:: WHAT THIS TASK INVOLVES ::
What should be copied is the stretch of entries below from the line with "The first mutant, I99T" up to and including the line with "Y59N, in CDR2, also", exactly and without images.

Dataset excerpts:
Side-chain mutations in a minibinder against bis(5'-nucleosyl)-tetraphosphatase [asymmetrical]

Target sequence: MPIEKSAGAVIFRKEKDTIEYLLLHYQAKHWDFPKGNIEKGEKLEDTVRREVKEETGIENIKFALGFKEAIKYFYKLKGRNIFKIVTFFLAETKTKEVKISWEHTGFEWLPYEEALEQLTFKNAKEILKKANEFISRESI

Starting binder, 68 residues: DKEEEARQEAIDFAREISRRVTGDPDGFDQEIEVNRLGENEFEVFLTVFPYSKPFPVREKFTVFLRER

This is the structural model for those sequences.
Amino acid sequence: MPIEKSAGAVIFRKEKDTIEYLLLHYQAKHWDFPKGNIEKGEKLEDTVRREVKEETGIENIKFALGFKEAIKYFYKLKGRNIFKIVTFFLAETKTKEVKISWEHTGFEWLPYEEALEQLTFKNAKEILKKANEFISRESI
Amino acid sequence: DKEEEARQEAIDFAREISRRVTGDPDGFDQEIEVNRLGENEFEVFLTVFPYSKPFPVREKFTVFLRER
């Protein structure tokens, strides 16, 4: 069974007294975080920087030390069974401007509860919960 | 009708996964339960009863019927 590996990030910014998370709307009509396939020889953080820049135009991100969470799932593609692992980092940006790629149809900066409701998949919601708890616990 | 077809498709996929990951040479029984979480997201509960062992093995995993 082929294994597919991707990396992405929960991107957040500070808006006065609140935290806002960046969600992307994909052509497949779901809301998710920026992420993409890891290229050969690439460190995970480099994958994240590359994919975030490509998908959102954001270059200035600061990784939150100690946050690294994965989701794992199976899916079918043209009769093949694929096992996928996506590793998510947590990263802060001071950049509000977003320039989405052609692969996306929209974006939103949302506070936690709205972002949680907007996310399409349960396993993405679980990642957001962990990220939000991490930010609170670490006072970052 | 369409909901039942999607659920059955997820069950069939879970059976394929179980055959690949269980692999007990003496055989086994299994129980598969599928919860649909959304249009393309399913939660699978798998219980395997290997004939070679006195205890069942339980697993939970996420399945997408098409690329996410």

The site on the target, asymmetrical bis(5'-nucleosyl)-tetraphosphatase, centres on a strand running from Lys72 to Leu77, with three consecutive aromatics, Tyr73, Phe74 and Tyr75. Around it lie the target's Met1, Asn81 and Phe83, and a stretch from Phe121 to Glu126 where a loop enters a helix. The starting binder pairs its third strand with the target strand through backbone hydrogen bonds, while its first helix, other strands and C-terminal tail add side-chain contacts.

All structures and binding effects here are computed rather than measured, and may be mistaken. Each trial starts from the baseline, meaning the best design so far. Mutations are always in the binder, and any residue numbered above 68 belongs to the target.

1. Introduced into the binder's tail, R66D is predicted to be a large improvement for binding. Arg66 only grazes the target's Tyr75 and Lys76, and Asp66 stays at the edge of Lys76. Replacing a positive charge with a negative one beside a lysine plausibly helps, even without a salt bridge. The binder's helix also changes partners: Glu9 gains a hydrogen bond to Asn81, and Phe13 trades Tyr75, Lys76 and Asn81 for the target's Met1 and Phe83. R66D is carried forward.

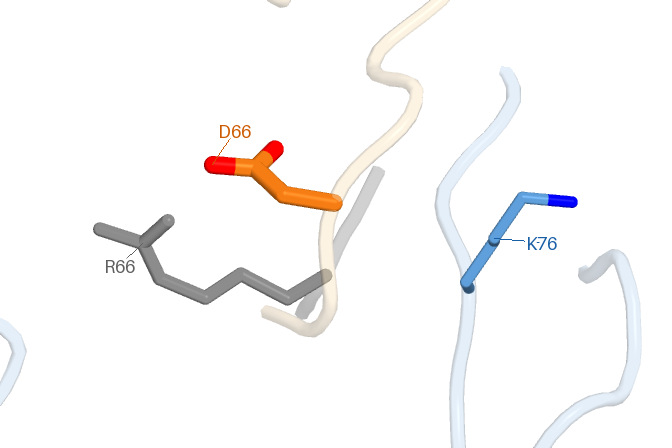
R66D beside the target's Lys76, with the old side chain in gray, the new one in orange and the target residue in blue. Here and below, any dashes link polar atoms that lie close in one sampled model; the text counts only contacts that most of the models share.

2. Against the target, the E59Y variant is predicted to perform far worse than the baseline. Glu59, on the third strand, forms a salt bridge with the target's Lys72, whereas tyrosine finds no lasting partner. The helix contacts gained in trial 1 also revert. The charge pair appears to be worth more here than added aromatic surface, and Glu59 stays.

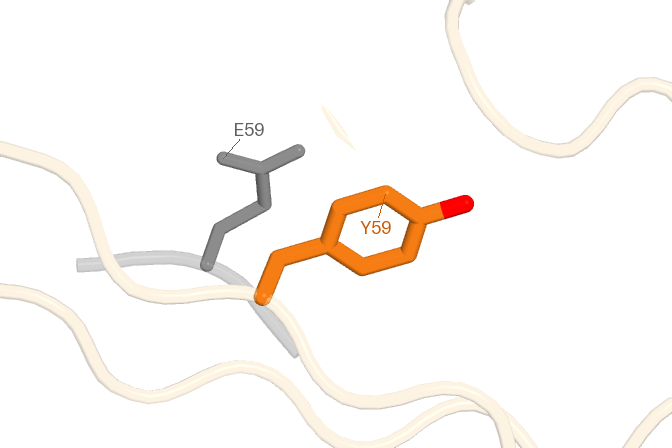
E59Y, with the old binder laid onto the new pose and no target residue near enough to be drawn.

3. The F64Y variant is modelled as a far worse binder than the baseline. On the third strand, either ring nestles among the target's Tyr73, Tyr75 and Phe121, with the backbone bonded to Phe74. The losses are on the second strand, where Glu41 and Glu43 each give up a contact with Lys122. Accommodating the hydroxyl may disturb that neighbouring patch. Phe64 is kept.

--

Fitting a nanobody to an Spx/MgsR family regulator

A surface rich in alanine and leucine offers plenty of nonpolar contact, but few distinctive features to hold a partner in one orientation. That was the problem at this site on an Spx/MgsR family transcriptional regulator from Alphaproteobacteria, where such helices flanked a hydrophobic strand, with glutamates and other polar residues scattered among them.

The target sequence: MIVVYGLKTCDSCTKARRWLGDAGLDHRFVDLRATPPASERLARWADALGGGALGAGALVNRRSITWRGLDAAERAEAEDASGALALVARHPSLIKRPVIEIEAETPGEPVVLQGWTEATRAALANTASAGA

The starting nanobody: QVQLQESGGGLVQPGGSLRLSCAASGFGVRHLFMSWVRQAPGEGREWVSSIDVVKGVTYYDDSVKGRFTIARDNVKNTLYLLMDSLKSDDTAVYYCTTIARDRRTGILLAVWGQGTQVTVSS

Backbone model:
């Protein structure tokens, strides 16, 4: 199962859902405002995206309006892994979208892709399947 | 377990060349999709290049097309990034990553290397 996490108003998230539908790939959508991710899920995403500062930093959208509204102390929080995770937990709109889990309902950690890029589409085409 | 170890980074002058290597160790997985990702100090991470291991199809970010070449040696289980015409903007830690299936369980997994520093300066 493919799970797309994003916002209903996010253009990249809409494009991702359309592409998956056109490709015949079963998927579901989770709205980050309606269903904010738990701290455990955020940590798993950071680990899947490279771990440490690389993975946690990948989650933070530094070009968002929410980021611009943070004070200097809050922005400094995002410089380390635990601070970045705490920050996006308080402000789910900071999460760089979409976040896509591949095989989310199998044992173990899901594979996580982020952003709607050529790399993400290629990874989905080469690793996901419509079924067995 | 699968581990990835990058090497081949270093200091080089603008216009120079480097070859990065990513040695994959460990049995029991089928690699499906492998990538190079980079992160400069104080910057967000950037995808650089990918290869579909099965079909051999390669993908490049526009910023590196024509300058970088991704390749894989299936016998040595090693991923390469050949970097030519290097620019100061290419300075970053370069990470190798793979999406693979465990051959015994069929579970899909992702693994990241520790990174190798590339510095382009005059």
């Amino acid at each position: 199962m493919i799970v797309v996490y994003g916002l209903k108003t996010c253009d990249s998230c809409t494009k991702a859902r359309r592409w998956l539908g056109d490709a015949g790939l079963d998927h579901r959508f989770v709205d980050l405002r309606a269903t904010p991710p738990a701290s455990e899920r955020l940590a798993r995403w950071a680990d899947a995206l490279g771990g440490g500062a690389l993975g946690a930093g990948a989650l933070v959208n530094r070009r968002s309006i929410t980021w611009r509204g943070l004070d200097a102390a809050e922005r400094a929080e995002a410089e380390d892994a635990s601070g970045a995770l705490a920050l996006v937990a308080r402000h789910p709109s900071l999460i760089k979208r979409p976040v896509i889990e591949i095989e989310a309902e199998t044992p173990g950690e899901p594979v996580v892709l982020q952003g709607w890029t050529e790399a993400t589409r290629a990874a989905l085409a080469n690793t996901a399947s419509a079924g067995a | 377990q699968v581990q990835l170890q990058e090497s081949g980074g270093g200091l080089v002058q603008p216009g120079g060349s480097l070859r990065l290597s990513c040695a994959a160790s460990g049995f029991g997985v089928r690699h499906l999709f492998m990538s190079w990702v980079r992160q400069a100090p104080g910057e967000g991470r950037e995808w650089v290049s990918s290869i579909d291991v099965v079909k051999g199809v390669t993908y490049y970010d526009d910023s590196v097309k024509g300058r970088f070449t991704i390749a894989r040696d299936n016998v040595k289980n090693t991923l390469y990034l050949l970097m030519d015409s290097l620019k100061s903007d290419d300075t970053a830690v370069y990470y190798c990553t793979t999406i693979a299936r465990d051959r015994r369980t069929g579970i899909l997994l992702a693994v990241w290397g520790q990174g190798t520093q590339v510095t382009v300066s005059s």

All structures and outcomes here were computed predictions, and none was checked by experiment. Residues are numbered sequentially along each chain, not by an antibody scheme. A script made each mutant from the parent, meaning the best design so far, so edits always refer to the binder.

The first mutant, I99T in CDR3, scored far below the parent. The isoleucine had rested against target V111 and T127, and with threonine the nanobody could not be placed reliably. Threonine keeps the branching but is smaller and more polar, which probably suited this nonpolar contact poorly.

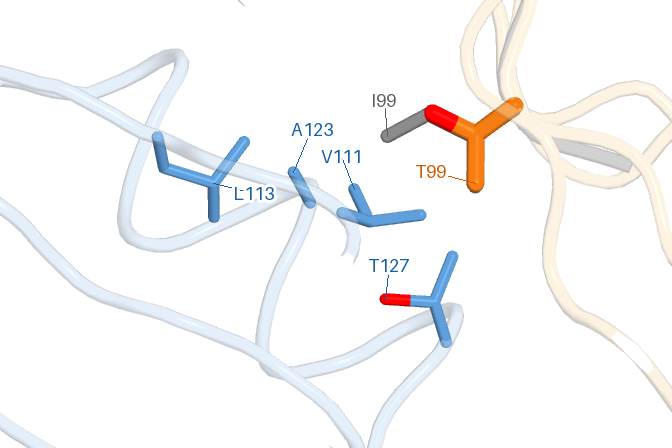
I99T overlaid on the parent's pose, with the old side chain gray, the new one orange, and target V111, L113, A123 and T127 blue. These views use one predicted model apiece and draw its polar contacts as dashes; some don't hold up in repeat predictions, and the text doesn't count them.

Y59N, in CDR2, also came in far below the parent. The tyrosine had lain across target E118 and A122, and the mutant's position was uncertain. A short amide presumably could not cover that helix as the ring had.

:: REPLY TO THE TASK ::
The first mutant, I99T in CDR3, scored far below the parent. The isoleucine had rested against target V111 and T127, and with threonine the nanobody could not be placed reliably. Threonine keeps the branching but is smaller and more polar, which probably suited this nonpolar contact poorly.

I99T overlaid on the parent's pose, with the old side chain gray, the new one orange, and target V111, L113, A123 and T127 blue. These views use one predicted model apiece and draw its polar contacts as dashes; some don't hold up in repeat predictions, and the text doesn't count them.

Y59N, in CDR2, also came in far below the parent. The tyrosine had lain across target E118 and A122, and the mutant's position was uncertain. A short amide presumably could not cover that helix as the ring had.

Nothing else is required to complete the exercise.